- WHAT THIS TASK INVOLVES -
Look through the listing below and report the lines that have the word "sequence" in them.

- DATA RECORDS -
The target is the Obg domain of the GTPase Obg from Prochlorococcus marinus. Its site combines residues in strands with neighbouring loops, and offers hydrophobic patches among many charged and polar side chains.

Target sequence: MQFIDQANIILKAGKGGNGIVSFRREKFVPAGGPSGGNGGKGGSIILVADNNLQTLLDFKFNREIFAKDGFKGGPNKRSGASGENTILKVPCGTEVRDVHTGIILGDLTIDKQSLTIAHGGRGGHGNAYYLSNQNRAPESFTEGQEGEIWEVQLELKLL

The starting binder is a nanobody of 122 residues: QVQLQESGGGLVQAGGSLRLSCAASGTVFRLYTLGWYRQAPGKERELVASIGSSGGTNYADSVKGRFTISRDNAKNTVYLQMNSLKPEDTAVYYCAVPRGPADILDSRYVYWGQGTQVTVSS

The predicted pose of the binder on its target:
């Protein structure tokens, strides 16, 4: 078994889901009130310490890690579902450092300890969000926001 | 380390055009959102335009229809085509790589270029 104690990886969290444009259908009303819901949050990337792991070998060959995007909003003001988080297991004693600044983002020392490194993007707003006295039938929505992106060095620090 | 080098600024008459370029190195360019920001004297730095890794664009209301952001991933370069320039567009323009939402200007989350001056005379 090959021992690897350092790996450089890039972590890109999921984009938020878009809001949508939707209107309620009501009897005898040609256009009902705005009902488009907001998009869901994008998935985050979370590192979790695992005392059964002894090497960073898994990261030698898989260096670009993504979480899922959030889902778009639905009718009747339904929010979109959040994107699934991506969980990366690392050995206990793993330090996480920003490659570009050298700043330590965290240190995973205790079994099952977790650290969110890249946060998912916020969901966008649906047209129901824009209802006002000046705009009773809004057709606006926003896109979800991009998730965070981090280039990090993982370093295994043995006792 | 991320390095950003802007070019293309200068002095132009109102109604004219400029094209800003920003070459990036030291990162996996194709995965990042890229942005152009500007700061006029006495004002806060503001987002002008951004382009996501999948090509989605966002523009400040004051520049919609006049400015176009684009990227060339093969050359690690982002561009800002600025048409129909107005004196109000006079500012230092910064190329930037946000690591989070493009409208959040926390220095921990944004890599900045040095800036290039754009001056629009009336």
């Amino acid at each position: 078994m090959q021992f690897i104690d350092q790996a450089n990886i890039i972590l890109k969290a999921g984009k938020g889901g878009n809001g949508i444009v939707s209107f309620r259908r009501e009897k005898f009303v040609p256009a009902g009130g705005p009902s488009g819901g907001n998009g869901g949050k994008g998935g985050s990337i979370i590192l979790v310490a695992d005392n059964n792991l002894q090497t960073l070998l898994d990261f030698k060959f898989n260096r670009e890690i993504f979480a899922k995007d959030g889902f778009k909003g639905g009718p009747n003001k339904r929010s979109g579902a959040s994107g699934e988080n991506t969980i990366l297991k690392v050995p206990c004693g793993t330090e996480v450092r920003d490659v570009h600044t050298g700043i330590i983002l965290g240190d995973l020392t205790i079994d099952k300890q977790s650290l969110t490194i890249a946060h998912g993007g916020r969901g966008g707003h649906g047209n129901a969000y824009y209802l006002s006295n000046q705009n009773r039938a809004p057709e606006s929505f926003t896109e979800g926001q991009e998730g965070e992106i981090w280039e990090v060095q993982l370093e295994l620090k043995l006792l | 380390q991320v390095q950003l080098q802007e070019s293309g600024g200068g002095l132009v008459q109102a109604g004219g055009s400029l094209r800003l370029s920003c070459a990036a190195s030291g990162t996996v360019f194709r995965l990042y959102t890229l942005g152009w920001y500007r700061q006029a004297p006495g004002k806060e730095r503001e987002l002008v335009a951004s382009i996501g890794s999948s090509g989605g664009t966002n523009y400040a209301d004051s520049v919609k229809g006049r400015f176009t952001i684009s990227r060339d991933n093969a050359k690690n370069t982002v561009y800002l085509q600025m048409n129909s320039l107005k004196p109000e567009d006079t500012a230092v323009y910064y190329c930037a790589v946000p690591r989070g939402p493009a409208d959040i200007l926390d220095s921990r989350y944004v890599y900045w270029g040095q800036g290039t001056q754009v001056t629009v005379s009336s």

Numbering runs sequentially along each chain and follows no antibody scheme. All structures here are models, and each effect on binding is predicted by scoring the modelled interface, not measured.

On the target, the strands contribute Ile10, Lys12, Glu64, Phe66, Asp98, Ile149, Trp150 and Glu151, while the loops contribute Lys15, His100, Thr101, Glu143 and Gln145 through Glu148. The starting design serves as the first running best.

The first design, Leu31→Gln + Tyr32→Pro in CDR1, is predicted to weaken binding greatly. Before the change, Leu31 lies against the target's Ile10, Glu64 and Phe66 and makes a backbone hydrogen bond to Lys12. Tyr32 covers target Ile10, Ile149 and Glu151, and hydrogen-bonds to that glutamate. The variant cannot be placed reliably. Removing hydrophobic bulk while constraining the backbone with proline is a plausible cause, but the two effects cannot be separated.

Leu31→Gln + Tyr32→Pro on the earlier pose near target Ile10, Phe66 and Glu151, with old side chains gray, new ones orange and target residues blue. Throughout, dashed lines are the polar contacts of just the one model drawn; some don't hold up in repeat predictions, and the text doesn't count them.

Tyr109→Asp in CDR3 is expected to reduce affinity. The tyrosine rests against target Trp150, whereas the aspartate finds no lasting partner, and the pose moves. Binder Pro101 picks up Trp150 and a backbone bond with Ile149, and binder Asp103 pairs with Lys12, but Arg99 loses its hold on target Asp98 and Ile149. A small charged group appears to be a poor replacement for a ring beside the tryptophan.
==
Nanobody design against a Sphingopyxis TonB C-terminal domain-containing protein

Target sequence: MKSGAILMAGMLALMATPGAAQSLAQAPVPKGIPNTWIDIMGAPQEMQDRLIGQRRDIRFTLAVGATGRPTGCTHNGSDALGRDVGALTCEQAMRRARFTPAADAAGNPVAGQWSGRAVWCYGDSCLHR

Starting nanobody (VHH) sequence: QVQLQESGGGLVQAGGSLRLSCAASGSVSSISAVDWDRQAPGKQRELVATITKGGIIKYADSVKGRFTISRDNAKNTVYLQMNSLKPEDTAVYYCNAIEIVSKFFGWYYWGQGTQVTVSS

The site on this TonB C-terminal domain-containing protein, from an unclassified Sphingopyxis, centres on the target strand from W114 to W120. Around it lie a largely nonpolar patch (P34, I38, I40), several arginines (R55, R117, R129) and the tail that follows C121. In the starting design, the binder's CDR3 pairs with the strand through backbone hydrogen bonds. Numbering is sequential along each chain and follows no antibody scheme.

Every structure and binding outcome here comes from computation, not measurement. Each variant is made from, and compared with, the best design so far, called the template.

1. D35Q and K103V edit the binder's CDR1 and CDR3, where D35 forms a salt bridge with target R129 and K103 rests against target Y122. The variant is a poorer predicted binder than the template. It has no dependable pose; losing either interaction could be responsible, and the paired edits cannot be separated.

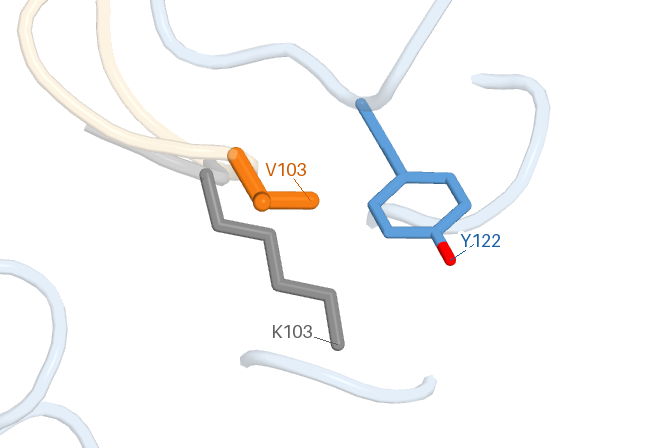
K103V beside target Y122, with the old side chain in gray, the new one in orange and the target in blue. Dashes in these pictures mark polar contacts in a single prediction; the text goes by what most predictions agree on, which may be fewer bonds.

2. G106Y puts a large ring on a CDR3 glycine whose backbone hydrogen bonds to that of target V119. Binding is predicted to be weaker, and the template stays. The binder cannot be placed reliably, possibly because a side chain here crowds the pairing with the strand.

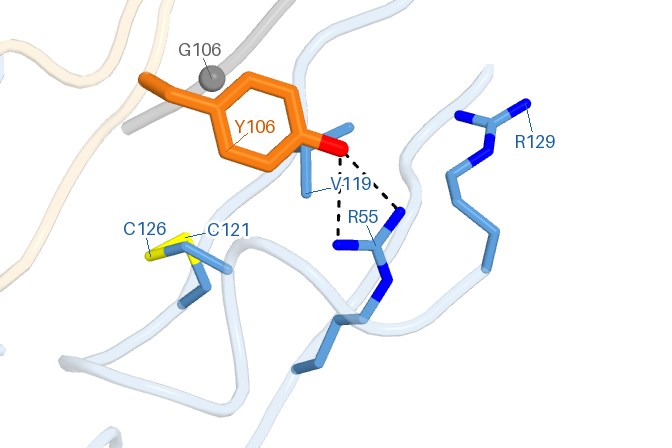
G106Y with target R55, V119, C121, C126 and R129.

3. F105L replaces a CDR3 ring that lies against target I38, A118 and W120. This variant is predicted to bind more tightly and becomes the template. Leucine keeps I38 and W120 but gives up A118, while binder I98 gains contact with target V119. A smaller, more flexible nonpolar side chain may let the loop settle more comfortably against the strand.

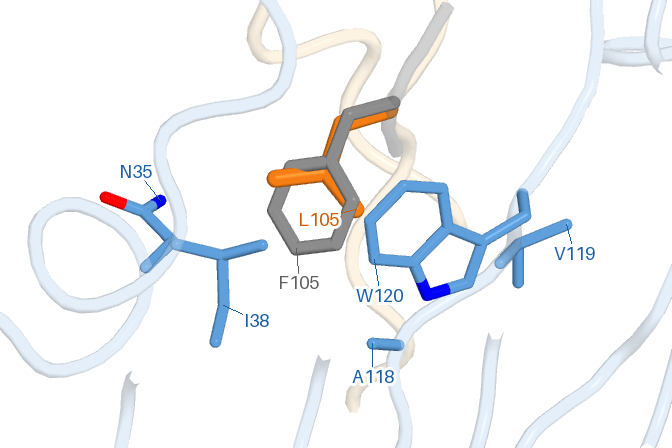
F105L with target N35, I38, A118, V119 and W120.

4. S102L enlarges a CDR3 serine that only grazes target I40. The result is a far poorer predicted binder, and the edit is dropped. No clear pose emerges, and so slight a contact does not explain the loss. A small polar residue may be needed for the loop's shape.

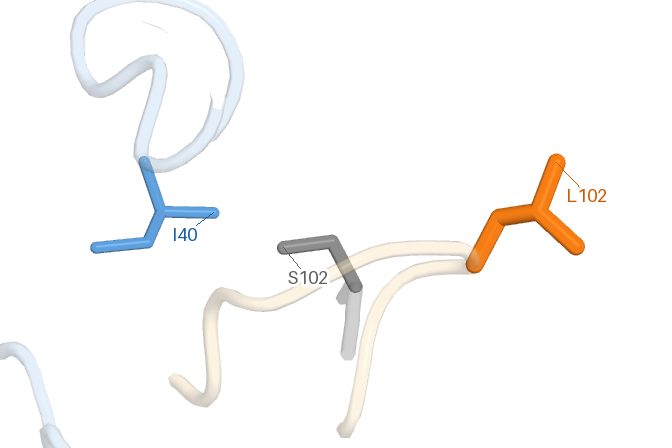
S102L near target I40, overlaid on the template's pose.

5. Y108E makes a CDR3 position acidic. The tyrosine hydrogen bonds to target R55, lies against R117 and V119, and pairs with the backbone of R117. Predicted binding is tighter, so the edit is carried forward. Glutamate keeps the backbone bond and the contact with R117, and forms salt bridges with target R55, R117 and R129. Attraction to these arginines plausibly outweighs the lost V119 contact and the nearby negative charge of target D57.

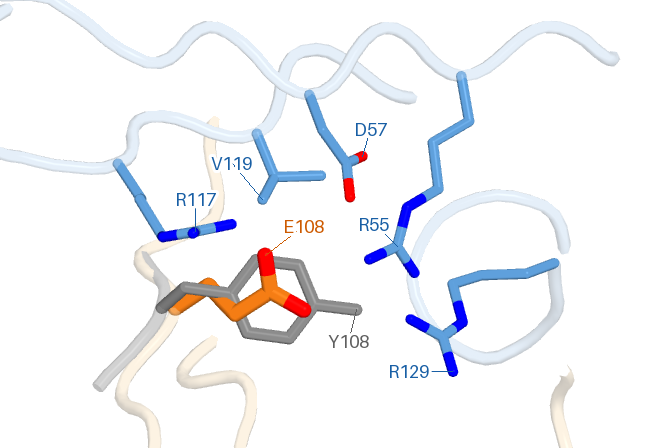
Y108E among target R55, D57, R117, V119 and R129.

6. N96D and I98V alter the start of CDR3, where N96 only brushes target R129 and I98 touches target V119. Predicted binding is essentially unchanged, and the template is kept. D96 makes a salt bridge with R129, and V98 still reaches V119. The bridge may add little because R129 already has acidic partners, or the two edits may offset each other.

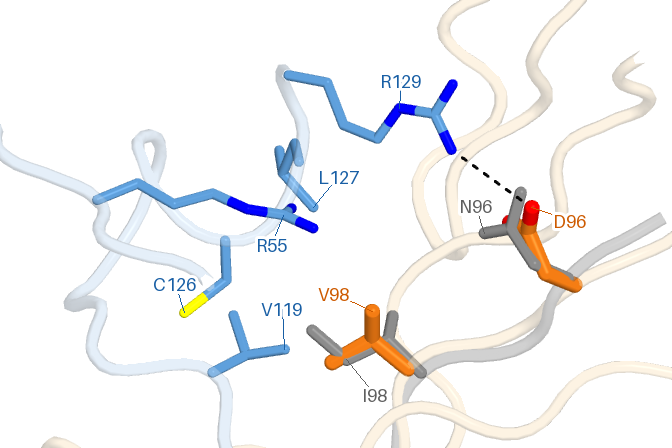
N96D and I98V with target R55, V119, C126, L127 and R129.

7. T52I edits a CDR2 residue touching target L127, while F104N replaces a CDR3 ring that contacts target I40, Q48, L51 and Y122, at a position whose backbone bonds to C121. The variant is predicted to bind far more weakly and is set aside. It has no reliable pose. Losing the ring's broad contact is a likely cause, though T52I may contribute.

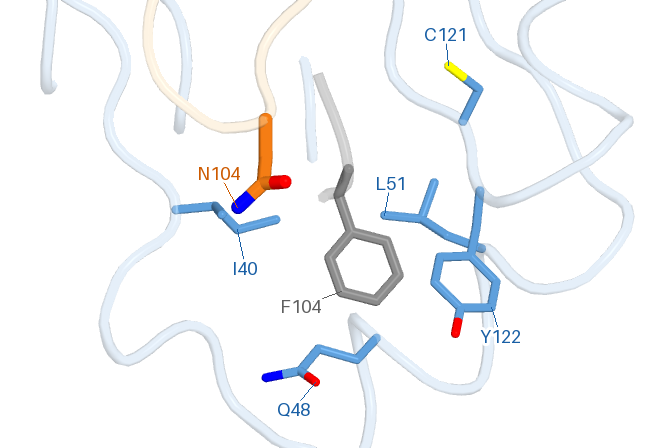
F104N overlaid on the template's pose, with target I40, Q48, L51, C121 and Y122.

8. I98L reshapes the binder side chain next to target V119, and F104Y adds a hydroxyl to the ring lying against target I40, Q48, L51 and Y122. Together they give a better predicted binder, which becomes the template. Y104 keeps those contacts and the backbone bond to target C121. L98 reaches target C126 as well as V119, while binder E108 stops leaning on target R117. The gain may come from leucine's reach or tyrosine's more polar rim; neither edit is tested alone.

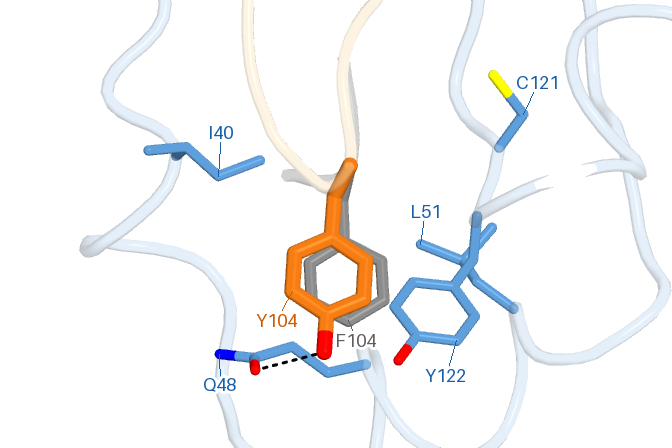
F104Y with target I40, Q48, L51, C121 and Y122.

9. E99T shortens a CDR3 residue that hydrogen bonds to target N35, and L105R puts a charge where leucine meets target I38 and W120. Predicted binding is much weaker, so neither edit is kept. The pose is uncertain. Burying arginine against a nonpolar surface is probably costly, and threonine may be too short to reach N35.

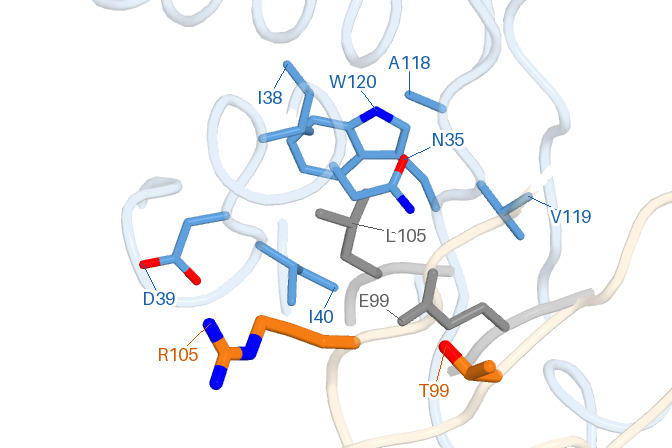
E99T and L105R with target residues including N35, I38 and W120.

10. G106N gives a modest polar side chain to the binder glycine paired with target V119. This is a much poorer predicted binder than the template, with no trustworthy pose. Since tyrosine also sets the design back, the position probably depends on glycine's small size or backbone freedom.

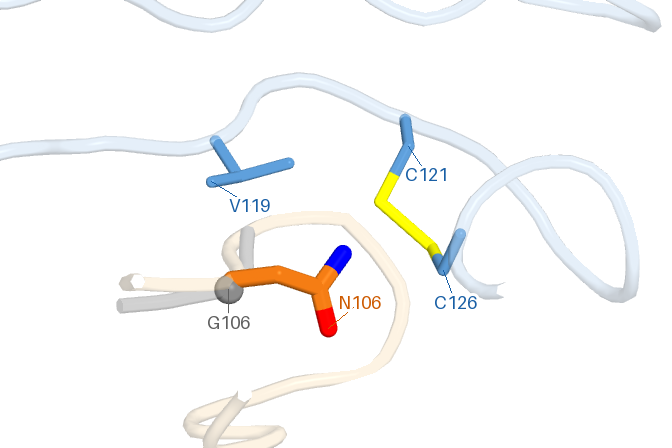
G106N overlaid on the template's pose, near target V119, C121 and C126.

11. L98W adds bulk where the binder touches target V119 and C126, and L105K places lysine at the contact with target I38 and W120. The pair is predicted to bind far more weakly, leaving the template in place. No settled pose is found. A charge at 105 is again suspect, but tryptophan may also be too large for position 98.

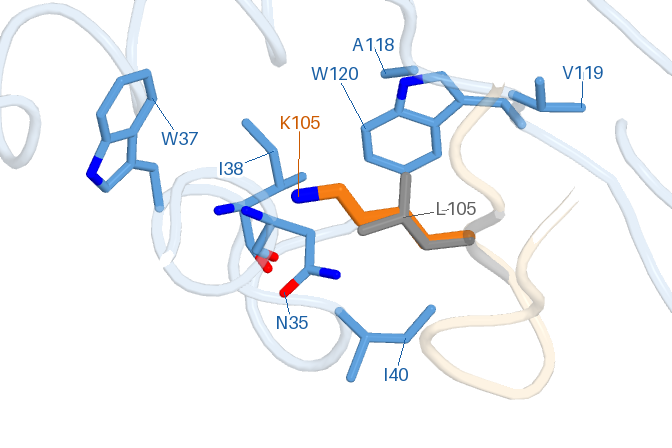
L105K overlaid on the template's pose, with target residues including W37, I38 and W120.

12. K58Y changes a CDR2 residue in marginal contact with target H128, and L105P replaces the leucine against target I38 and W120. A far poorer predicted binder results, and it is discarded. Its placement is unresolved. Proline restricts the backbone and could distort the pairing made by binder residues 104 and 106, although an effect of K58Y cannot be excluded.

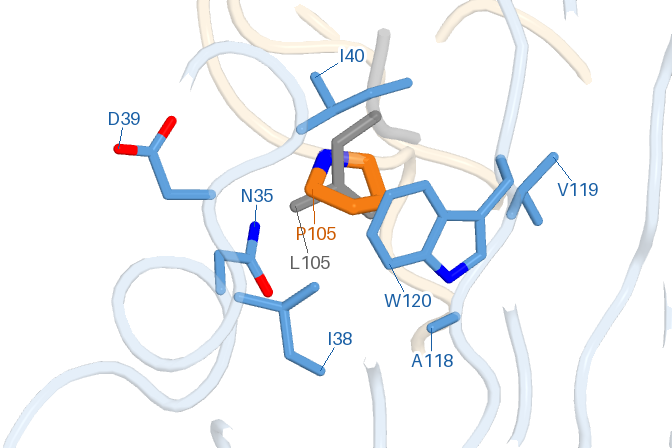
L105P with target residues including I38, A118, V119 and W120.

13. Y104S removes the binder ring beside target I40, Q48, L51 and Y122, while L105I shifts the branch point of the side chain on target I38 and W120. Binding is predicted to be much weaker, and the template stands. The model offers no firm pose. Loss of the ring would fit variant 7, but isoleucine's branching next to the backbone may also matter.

- SOLUTION TO THE PROBLEM -
Target sequence: MQFIDQANIILKAGKGGNGIVSFRREKFVPAGGPSGGNGGKGGSIILVADNNLQTLLDFKFNREIFAKDGFKGGPNKRSGASGENTILKVPCGTEVRDVHTGIILGDLTIDKQSLTIAHGGRGGHGNAYYLSNQNRAPESFTEGQEGEIWEVQLELKLL
Target sequence: MKSGAILMAGMLALMATPGAAQSLAQAPVPKGIPNTWIDIMGAPQEMQDRLIGQRRDIRFTLAVGATGRPTGCTHNGSDALGRDVGALTCEQAMRRARFTPAADAAGNPVAGQWSGRAVWCYGDSCLHR
Starting nanobody (VHH) sequence: QVQLQESGGGLVQAGGSLRLSCAASGSVSSISAVDWDRQAPGKQRELVATITKGGIIKYADSVKGRFTISRDNAKNTVYLQMNSLKPEDTAVYYCNAIEIVSKFFGWYYWGQGTQVTVSS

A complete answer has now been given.